● What to produce
In the records that follow, find each line containing "from" and copy it.

● Task inputs
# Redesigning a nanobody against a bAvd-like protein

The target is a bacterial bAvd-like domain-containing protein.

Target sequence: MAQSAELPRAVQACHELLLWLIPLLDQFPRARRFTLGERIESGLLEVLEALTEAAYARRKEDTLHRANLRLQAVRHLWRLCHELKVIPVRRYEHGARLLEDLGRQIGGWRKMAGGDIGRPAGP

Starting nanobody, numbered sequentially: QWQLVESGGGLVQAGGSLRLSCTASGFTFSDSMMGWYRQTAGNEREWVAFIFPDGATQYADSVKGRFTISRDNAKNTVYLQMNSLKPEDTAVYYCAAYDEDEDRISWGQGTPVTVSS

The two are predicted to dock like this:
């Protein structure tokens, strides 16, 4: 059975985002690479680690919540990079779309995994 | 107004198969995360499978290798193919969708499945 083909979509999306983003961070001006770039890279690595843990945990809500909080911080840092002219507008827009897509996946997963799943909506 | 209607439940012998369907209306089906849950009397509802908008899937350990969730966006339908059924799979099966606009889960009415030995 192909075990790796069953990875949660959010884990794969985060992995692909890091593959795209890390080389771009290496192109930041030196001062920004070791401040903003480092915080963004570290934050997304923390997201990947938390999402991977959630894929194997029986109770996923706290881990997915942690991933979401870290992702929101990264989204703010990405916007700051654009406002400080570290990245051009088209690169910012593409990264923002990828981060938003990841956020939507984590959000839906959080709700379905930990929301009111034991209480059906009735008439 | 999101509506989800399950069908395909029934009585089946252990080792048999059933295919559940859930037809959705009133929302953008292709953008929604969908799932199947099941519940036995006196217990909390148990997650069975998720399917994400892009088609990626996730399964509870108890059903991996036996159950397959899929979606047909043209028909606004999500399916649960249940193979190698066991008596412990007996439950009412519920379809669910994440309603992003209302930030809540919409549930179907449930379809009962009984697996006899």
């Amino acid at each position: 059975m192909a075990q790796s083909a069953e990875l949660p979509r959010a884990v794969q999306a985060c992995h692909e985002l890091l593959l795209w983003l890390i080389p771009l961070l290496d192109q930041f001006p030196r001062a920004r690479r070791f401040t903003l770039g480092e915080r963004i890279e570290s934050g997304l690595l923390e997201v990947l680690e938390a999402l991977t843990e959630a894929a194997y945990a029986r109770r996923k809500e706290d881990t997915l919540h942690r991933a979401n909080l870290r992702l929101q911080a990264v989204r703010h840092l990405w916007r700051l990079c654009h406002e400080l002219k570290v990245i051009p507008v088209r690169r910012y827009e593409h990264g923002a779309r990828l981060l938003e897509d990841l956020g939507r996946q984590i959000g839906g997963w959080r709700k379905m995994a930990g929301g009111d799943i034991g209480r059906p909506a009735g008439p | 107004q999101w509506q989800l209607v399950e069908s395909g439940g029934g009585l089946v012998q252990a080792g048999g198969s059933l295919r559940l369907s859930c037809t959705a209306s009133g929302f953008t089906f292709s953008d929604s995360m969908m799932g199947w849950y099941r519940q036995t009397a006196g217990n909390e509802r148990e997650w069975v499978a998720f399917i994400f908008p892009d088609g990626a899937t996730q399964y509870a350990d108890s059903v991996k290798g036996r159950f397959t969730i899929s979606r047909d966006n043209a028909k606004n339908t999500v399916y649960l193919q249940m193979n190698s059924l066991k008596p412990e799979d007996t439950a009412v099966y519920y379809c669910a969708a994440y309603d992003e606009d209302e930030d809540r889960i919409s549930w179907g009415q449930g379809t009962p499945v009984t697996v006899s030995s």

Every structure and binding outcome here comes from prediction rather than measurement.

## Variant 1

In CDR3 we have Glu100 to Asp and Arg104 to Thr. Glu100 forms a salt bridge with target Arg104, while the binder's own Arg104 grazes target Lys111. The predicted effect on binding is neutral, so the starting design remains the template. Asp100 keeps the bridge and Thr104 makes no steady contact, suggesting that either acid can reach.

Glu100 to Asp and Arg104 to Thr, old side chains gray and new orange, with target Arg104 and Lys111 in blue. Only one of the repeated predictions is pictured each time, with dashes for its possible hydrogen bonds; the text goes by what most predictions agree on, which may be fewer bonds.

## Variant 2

==

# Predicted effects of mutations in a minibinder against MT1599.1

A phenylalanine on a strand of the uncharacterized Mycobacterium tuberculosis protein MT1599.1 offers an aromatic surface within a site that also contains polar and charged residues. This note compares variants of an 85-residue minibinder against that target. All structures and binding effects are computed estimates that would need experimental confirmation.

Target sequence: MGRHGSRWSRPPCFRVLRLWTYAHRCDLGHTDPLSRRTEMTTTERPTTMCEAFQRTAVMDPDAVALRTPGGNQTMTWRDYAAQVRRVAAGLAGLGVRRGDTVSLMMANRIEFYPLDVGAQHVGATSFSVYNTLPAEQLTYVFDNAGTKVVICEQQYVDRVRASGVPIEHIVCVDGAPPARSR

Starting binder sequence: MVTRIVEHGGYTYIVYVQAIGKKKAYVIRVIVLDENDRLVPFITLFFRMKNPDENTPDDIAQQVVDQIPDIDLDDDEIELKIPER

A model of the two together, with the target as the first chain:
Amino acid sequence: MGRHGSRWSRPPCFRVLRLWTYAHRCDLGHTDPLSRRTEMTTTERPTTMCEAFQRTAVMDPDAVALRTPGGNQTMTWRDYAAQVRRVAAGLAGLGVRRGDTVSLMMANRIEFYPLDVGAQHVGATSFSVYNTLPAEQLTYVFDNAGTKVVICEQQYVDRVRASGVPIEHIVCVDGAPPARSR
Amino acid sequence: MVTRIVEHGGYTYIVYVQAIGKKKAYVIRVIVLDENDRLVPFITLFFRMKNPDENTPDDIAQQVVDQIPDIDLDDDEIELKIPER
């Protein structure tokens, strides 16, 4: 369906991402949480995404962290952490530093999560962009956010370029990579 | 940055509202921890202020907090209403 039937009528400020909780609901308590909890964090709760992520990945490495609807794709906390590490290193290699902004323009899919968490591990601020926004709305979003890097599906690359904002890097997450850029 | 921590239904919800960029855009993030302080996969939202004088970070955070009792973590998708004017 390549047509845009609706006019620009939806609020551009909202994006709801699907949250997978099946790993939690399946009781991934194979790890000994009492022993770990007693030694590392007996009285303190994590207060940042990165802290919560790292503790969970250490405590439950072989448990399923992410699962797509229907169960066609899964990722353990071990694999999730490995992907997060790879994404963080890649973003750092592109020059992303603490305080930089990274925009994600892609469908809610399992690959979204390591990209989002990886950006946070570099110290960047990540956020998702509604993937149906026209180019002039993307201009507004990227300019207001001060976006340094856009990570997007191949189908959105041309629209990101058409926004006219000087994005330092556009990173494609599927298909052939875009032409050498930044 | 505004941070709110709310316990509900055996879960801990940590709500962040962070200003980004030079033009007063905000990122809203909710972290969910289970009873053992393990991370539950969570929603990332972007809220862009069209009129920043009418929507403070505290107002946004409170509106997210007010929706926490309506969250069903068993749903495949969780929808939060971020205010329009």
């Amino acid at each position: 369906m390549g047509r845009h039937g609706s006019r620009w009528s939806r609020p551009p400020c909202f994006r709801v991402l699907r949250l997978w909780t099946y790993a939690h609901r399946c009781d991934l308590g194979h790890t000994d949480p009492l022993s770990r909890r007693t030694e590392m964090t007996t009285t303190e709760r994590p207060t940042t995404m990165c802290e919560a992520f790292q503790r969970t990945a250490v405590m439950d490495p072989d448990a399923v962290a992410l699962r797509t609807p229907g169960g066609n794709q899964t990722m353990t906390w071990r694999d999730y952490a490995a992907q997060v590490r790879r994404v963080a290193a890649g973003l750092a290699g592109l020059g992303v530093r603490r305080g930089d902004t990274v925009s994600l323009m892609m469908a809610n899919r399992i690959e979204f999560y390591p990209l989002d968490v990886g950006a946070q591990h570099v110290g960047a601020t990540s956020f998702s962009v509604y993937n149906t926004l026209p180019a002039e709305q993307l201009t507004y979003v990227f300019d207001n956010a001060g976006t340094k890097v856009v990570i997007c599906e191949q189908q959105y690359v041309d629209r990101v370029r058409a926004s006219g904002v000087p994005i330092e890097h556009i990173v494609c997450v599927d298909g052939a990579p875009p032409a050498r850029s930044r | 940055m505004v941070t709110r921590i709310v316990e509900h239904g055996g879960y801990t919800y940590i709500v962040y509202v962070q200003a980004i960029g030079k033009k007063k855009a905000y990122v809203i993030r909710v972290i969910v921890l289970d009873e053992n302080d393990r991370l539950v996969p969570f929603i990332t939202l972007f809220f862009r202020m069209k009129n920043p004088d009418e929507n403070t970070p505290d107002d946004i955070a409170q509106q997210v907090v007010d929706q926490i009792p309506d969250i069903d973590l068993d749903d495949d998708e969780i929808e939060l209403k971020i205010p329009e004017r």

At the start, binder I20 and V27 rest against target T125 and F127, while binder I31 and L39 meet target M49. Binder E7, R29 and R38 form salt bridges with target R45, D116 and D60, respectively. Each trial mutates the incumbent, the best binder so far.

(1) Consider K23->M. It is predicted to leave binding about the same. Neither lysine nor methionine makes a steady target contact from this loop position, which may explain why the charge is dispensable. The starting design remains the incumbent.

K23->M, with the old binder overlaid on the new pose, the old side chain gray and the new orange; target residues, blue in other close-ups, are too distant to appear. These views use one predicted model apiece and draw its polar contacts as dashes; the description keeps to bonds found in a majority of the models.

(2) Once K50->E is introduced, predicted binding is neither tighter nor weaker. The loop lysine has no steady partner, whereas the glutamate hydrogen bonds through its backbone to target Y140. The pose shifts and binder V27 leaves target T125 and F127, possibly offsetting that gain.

● Solution
Every structure and binding outcome here comes from prediction rather than measurement.
(1) Consider K23->M. It is predicted to leave binding about the same. Neither lysine nor methionine makes a steady target contact from this loop position, which may explain why the charge is dispensable. The starting design remains the incumbent.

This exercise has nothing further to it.